К счастью, Пучинелли был на дежурстве, сидел в "Скорой", хотя я скорее всего передал известие прямо подслушивающему устройству.

– Она дома, – кратко сообщил я. – Я на вилле. Она наверху.

– Алисия? – в голосе его звучало недоверие, облегчение, смешанное с подозрением.

– Собственной персоной. Ее напичкали снотворным, но она цела и невредима. Не торопись, она скорее всего еще несколько часов проспит. Как ваша осада?

– Эндрю! – он начал злиться.

– Что происходит?

– Ты приедешь сам?

Короткая пауза. Он как-то сказал мне, что я всегда облекаю предложение в форму вопроса. Думаю, он прав. Внушить мысль, найти решение. Он знал, что телефон прослушивается – сам приказал это сделать – и каждое слово записывается. Он мог догадаться, что у меня есть что сказать ему с глазу на глаз.

– Хорошо, – сказал он. – Приеду.

– У тебя теперь, естественно, появился хороший рычаг, чтобы выковырнуть из квартиры тех двух бандитов, правда? И... м-м-м... когда заберешь выкуп, не привезешь ли ты его прямо сюда? Деньги, конечно же, принадлежат синьору Ченчи.
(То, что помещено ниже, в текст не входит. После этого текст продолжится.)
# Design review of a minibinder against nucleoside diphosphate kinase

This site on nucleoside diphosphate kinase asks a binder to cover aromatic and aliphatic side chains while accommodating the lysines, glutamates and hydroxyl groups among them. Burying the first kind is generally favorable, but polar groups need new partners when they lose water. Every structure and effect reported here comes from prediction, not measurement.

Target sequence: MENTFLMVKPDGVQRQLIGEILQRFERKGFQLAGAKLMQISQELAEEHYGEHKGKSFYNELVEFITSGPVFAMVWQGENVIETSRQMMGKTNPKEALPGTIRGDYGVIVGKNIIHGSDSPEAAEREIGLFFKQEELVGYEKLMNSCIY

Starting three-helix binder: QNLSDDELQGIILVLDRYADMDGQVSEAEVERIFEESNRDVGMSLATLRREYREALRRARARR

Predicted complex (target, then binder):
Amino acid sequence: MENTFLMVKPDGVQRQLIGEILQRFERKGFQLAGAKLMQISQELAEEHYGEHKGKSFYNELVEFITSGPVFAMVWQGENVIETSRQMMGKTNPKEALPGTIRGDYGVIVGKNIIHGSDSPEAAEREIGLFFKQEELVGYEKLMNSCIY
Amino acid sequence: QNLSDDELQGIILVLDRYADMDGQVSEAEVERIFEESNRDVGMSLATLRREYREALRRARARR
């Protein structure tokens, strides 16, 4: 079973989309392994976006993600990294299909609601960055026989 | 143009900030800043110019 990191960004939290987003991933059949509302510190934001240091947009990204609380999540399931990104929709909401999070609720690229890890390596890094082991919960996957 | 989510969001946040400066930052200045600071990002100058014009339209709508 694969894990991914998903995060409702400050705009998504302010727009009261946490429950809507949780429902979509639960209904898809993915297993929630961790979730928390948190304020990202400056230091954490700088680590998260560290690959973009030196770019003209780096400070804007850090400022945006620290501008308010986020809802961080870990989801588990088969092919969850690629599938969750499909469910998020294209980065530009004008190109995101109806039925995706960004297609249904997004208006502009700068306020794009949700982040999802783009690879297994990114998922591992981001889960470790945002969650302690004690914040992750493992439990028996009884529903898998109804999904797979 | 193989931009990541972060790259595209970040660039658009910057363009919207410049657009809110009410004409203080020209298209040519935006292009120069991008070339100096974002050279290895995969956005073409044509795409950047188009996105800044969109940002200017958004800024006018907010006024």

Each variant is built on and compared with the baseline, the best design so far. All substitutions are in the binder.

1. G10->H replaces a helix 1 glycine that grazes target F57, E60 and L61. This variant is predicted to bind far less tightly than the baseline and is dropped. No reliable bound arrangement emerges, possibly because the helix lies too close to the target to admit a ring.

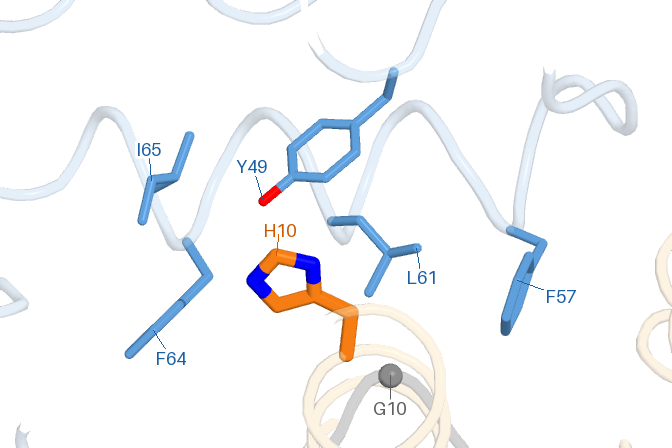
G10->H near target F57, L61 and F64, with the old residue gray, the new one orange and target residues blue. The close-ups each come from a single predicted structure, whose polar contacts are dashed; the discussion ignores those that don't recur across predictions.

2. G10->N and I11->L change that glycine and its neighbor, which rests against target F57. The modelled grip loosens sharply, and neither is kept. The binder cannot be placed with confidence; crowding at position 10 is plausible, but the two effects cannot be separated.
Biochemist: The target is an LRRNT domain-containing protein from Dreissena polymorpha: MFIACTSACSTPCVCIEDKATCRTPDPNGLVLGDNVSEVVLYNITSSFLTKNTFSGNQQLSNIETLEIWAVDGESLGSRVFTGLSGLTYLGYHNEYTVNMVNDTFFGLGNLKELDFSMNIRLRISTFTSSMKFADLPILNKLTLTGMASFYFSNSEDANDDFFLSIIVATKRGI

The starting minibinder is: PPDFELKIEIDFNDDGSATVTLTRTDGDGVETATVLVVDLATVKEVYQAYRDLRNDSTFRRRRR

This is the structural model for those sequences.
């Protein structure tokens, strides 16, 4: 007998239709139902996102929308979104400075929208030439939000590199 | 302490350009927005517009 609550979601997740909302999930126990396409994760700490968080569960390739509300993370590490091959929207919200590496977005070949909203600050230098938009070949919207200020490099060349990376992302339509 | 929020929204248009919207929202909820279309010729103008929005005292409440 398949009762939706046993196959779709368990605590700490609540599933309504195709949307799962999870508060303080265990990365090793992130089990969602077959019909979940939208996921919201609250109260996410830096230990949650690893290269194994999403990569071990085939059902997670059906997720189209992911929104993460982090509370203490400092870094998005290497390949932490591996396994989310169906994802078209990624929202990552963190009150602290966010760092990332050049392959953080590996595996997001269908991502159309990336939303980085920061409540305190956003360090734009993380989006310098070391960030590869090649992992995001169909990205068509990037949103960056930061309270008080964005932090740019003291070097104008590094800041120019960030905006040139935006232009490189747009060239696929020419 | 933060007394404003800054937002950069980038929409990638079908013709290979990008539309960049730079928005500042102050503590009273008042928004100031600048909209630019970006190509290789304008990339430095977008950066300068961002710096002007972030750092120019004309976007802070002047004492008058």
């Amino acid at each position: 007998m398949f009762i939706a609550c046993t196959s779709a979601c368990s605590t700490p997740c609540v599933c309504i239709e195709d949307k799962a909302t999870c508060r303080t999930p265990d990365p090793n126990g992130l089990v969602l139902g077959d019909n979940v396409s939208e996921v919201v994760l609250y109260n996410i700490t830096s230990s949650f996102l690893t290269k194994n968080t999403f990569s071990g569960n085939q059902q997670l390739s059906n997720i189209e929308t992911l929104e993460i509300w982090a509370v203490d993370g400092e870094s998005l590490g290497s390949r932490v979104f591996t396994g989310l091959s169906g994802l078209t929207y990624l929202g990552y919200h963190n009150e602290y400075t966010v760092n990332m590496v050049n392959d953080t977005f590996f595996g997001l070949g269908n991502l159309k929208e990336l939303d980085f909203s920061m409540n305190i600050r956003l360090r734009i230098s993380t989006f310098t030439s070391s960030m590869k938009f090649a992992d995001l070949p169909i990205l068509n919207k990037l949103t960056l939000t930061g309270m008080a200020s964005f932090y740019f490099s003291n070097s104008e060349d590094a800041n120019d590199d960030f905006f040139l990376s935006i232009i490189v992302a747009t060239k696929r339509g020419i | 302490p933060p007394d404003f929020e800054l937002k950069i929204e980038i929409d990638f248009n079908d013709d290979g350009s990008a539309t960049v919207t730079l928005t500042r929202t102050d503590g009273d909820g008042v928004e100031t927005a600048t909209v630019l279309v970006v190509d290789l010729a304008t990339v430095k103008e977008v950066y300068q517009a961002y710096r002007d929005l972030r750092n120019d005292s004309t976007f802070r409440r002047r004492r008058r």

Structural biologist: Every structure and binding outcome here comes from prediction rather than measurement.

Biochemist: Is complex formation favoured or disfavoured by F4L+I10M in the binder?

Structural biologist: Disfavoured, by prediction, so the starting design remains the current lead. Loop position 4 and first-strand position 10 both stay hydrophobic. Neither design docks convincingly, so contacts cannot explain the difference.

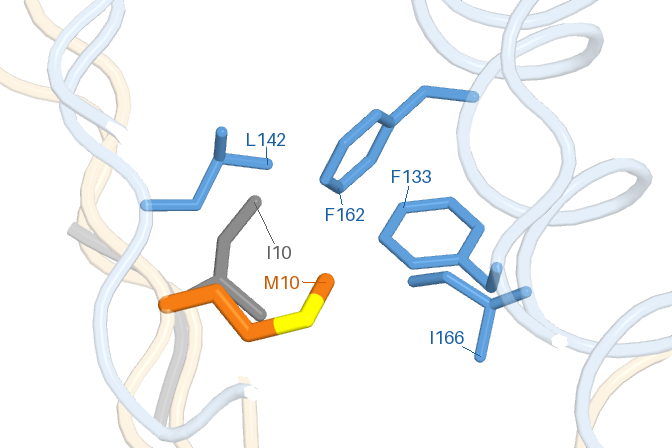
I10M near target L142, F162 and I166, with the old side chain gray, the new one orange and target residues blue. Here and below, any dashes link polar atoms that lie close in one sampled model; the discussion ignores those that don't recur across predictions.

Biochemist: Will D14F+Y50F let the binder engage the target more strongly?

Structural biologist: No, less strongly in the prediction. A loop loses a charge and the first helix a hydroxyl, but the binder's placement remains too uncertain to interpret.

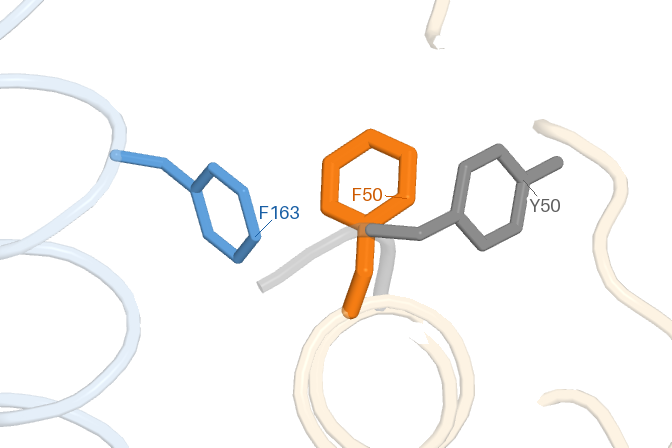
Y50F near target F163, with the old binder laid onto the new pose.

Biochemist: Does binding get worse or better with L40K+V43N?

– Конечно, – сухо отрезал он. – Но это не мне решать.

– Мгм... Ладно. Я, естественно, заснял все банкноты.

Молчание.

– А ты знаешь, что ты сволочь?

– Ну, понимаешь ли, и прежде вещи пропадали из полицейского хранилища.

– Ты оскорбляешь карабинеров! – воскликнул он в искреннем негодовании.

– Ни в коем разе. Полицейские участки – это тебе не банки. Я уверен, что карабинеры были бы рады отделаться от ответственности за охрану таких больших денег.

– Это вещественное доказательство.

– Остальные похитители, между прочим, до сих пор гуляют на свободе и, несомненно, все еще хотят денег. Деньги можно спрятать от них, официально опечатав и поместив в банк по выбору синьора Ченчи.

Молчание.

– Возможно, я сумею это устроить, – жестко, еще не отойдя от обиды, ответил он. – Вне всякого сомнения, мы увидимся на вилле.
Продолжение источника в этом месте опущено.